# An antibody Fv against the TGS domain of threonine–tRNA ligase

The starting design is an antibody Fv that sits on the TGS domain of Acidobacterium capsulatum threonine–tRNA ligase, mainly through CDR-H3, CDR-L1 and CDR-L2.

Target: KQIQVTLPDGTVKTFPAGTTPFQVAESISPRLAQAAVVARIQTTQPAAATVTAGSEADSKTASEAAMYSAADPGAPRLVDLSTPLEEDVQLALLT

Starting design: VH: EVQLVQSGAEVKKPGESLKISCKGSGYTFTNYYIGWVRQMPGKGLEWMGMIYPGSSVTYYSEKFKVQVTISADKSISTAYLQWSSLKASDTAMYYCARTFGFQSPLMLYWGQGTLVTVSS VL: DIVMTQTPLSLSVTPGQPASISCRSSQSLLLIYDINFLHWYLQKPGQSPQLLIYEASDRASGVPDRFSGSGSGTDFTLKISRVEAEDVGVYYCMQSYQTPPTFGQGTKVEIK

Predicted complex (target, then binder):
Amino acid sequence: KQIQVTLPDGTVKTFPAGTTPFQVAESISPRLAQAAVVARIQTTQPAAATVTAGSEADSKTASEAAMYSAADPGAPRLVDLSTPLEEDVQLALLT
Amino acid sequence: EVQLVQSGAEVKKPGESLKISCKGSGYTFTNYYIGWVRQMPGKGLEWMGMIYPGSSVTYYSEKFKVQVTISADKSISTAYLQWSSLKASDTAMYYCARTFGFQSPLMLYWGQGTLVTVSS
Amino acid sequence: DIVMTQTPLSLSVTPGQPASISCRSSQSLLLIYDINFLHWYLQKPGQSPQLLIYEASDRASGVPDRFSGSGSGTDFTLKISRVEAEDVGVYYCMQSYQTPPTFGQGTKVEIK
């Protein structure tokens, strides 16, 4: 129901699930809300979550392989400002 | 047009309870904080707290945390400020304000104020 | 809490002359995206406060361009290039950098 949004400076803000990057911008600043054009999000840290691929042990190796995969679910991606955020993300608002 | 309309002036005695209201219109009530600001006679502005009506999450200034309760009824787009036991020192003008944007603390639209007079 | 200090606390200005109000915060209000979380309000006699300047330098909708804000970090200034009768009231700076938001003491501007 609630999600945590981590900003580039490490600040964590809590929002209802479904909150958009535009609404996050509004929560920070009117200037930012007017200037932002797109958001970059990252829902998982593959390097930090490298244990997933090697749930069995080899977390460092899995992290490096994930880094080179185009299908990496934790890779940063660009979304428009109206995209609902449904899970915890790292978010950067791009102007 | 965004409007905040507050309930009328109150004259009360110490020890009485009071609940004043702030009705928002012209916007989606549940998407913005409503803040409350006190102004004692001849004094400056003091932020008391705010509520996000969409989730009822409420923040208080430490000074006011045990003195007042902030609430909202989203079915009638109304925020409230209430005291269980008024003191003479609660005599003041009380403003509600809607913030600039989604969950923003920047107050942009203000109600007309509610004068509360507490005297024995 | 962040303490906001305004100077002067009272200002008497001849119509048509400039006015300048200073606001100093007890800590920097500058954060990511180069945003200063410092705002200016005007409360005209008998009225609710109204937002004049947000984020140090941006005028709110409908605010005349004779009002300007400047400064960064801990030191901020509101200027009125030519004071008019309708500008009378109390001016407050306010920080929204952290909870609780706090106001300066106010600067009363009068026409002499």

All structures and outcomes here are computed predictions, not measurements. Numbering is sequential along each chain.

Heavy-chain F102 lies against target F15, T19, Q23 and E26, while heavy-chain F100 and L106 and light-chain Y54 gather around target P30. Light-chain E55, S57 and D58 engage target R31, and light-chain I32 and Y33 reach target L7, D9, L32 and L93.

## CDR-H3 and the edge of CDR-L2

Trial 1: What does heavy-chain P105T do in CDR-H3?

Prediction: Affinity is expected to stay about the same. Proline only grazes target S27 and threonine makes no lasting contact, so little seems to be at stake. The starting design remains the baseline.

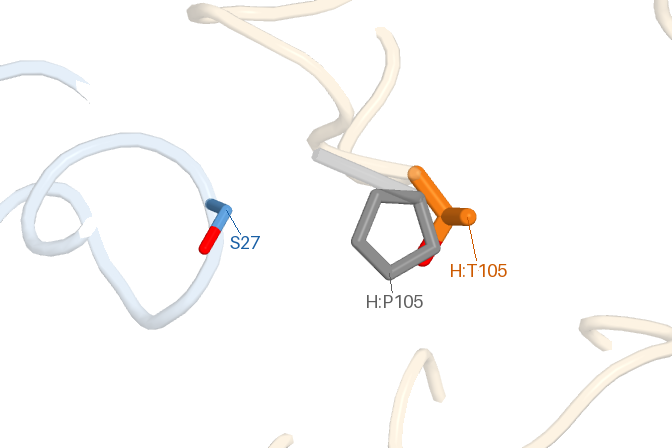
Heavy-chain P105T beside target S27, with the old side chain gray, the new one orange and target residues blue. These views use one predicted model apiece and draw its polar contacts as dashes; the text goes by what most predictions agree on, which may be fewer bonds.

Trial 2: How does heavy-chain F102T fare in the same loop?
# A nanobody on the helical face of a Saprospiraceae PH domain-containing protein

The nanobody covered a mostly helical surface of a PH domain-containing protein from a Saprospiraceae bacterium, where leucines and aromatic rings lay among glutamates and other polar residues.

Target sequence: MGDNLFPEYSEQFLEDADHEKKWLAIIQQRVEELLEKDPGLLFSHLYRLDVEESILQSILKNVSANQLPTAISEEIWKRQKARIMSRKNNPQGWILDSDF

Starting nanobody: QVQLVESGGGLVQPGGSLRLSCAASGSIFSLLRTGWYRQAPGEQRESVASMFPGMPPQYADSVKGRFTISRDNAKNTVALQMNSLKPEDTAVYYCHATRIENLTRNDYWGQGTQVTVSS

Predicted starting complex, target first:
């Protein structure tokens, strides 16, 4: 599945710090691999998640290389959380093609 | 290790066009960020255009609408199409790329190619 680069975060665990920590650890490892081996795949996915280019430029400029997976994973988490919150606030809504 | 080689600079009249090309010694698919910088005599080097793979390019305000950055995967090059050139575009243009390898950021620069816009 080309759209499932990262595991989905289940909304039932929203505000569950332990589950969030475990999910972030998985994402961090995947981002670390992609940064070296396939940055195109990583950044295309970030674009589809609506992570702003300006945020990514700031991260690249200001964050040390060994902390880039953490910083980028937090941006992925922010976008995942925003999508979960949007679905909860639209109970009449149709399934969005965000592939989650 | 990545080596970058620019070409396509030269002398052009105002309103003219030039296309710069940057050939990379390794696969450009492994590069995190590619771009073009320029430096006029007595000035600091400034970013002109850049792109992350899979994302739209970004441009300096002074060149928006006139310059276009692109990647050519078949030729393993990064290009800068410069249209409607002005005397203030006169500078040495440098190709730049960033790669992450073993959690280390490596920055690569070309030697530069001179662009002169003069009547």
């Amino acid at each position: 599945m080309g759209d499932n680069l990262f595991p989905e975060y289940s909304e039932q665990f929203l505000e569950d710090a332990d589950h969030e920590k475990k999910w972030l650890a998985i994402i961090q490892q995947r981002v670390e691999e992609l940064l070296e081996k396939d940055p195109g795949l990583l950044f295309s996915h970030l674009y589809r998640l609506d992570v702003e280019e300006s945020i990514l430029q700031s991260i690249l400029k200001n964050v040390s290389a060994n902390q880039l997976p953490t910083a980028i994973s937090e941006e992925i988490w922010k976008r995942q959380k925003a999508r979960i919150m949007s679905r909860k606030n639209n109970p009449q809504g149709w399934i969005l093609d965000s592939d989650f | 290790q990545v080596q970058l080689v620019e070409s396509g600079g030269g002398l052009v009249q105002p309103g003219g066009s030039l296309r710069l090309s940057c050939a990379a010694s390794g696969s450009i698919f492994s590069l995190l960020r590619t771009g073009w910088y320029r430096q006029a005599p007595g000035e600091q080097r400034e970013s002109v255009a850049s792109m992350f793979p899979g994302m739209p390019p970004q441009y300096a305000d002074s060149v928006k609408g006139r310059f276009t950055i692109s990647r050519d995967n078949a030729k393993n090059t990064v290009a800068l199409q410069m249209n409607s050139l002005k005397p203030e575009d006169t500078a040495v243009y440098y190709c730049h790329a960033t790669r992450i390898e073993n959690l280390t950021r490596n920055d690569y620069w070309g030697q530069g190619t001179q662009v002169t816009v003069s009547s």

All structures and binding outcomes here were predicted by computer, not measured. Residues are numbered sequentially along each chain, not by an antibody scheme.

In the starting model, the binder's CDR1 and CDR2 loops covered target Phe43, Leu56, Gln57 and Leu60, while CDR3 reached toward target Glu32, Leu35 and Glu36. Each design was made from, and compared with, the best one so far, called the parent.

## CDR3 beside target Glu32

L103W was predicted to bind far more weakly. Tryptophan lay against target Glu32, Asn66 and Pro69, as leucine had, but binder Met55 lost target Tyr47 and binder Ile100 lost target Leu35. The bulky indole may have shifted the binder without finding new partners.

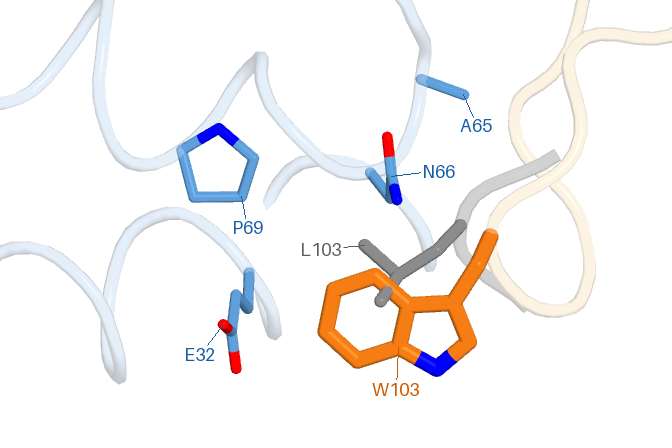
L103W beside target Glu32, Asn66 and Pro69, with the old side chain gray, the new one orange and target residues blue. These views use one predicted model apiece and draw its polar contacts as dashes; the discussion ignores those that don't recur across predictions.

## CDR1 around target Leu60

_Problem to work on_
Count up the lines in the material above that contain the string "from", then state that figure alone.

_Result for this exercise_
2